Per far intendere come si cerchi di ridicolizzare un giovane scrittore fa l'esempio di Napoleone, portato a cacciare dei conigli che scambia per lepri. Queste sarebbero le novelle ed i racconti. Così, quando lo scrittore verrà persuaso a scrivere un romanzo, scambierà un maiale per un cinghiale selvatico.

Sui premi letterari dice a cuore sciolto quale sia il meccanismo «dell'ambiente falsamente detto umanistico»: se A, B e C, sono tre scrittori e si presentano ad un premio letterario, «la giuria ragionerà così: Benché A sia più grande di B e B più grande di C (grande è migliore scrittore), noi siamo purtroppo costretti a dichiarare che il più grande dei tre è B, perché l'anno scorso non ha ricevuto alcun premio letterario, perché gli altri due scrivono su uno dei quattro giornali rimasti in Italia sgraditi alla sinistra, o perché il figlio di B ha fatto un film che è molto piaciuto ai sindacati».

Il pezzo si intitola La corruzione dei premi e prende le mosse da un articolo breve senza firma apparso sul settimanale L'Espresso di tanti anni fa: «Risulta ormai evidente che i premi letterari non vengono dati agli autori delle opere, ma soprattutto alle scuderie editoriali». È una querelle eterna che Wilcock mette in piazza come alla domenica quando c'è il sole e tutti stanno fuori dalla messa ad aspettare l'uscita per vedere se la moglie del sindaco abbia lo spacco alla gonna. Sua la capacità di dire in maniera cartesiana come stanno le cose.

Mantiene sempre, però, una sorta di rilassata giustificazione scientifica delle umane miserie. È questa la vera sprezzatura: non un finto distacco, ma un effettivo disincanto che giunge alla mente dal ragionamento e dalla conoscenza scientifica. Guarda agli arrivisti come a poveri tapini destinati a pagare un prezzo altissimo, mentre scoperchia un mondo intero indicando il rimedio all'invidia degli altri scrittori: pubblicare all'estero per non alterare gli equilibri interni di una comunità che non è cambiata dalle sue origini contadine.

Wilcock scrisse per anni sul Mondo e poi su L'Espresso.
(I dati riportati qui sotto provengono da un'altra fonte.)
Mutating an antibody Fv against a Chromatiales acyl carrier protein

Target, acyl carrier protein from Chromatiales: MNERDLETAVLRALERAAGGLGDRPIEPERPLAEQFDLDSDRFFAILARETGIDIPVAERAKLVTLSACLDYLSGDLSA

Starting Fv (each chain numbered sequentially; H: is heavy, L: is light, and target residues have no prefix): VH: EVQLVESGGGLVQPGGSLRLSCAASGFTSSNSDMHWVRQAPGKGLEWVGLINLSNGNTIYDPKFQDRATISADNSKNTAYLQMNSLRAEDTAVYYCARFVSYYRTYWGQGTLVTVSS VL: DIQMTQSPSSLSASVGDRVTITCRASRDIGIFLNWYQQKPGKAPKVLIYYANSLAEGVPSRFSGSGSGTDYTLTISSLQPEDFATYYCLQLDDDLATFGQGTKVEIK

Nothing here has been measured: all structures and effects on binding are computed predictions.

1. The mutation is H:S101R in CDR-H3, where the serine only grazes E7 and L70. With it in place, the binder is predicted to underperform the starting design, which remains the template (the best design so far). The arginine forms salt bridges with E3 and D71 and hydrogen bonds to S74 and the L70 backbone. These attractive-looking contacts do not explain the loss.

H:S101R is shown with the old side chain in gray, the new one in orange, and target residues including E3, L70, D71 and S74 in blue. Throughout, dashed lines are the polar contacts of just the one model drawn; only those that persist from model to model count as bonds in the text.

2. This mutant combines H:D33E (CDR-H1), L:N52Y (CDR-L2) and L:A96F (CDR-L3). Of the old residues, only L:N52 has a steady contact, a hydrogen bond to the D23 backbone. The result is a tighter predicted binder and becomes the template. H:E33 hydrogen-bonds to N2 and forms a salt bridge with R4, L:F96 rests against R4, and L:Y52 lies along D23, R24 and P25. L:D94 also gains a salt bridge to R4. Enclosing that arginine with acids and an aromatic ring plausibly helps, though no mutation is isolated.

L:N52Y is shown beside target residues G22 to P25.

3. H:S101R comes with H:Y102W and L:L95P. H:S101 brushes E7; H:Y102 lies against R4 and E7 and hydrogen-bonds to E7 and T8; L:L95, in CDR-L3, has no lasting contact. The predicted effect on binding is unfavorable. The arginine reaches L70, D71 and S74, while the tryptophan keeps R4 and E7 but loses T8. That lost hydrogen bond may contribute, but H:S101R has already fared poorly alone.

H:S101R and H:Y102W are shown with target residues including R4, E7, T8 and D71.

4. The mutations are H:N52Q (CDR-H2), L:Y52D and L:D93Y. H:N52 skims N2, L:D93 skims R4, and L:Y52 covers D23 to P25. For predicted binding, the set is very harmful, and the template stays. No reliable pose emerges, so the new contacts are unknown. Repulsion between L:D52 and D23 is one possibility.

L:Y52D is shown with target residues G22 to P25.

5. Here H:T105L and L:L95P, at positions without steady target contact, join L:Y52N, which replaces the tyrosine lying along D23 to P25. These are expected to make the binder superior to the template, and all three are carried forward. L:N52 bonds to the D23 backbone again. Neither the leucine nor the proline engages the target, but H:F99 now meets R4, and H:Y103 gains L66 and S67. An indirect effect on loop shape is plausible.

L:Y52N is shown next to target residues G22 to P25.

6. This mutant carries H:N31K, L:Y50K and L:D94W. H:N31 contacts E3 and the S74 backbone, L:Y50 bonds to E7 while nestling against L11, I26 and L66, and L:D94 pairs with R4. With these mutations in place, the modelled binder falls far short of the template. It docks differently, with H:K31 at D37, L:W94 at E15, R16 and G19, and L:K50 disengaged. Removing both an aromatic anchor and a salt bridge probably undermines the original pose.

Non si legò mai a nessuno in maniera stabile e tutti cercarono di far sì che le sue opinioni restassero invisibili. Arrivava a distillare le parole dandogli un effetto che sconcertava.

La sua capacità di dispiacere gli altri senza mai scottarsi divenne proverbiale. Il sito a lui dedicato contiene frasi rischiaratrici come albe nella nebbia. La cosa curiosa resta la sua capacità di amalgamare Wittgenstein con la poesia senza alterarne le rispettive qualità organolettiche, e di aver dato voce a poesie che vibrano come acqua attraversata da un brivido. Morì in Italia, a Lubriano vicino a Viterbo.

La sua visione delle lettere restò un godutissimo, personale divertimento. Incentrato sulla capacità che possiedono i poeti ed i grandi scrittori, i quali sono capaci di sostituire le orribili (perché incomprensibili ed in comprensive) persone che ci circondano con esseri immaginati e dunque comprensivi, e quindi supremamente migliori. «La felicità di un artista sta nel poter concepire, come Lewis Carroll a ottant'anni, la vita alla stregua di un dialogo tra una tartaruga ed un termometro».